> Requirement:
Below are some records. Set down exactly the line holding "Phenylalanine 63 to glutamate near" and every later line through the end, omitting the pictures.

======== Dataset ========

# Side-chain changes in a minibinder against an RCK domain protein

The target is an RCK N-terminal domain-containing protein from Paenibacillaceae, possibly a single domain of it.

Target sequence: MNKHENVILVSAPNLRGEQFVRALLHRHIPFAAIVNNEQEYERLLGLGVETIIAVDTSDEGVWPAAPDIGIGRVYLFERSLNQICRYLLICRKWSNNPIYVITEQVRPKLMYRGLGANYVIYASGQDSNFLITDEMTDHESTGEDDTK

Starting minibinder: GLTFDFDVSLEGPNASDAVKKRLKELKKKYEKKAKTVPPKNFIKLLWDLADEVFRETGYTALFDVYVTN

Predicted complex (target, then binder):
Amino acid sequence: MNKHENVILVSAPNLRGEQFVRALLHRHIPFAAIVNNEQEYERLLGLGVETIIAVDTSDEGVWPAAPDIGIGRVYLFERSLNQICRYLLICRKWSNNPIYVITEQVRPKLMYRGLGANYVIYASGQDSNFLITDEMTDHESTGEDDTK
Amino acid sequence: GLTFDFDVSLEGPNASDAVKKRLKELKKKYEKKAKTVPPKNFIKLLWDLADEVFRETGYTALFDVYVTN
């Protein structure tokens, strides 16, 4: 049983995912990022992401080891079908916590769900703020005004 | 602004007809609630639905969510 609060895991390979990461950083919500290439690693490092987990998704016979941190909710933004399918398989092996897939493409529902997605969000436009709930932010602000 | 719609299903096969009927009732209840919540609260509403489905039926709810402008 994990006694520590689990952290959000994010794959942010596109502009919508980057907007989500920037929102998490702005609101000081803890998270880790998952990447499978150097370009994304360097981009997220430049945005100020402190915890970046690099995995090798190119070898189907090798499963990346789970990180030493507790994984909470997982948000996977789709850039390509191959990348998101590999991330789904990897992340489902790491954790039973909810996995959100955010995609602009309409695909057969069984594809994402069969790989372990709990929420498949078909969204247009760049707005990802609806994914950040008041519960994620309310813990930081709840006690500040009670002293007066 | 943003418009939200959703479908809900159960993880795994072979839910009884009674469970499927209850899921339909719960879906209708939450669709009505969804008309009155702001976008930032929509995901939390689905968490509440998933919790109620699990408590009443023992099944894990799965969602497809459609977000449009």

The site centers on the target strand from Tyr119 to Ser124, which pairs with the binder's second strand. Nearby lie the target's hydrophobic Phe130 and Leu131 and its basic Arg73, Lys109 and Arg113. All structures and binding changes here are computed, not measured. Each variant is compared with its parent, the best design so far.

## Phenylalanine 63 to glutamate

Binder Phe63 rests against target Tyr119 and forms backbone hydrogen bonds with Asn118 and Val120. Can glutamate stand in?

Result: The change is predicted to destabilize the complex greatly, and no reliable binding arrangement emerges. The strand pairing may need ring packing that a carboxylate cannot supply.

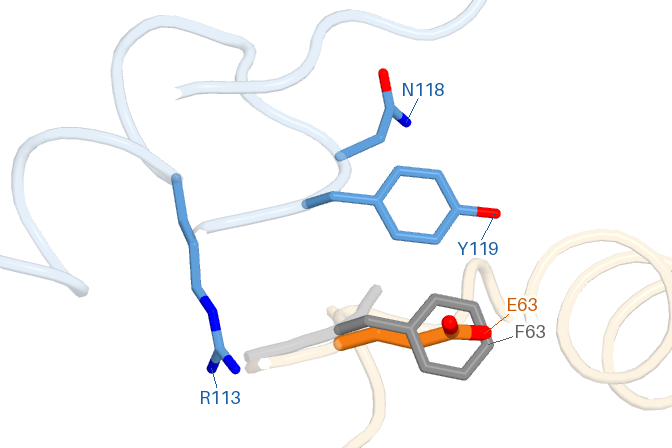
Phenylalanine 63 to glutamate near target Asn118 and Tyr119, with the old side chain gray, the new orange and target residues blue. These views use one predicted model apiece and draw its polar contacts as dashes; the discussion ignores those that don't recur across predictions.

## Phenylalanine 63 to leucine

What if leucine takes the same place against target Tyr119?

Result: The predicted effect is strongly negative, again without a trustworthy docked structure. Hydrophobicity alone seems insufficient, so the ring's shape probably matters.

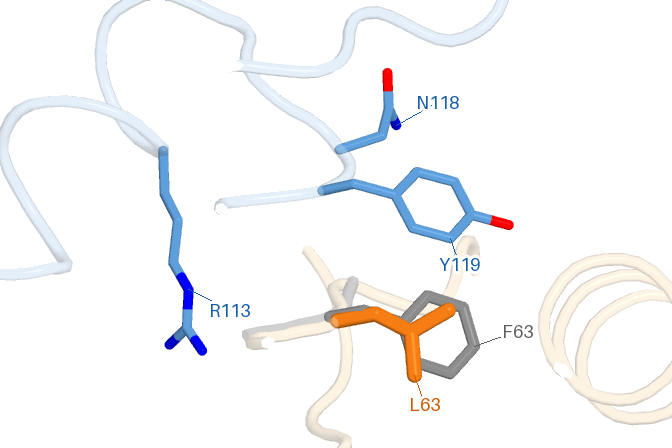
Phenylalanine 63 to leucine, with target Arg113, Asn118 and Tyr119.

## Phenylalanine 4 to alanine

========

> Output for this exercise:
Phenylalanine 63 to glutamate near target Asn118 and Tyr119, with the old side chain gray, the new orange and target residues blue. These views use one predicted model apiece and draw its polar contacts as dashes; the discussion ignores those that don't recur across predictions.

## Phenylalanine 63 to leucine

What if leucine takes the same place against target Tyr119?

Result: The predicted effect is strongly negative, again without a trustworthy docked structure. Hydrophobicity alone seems insufficient, so the ring's shape probably matters.

Phenylalanine 63 to leucine, with target Arg113, Asn118 and Tyr119.

## Phenylalanine 4 to alanine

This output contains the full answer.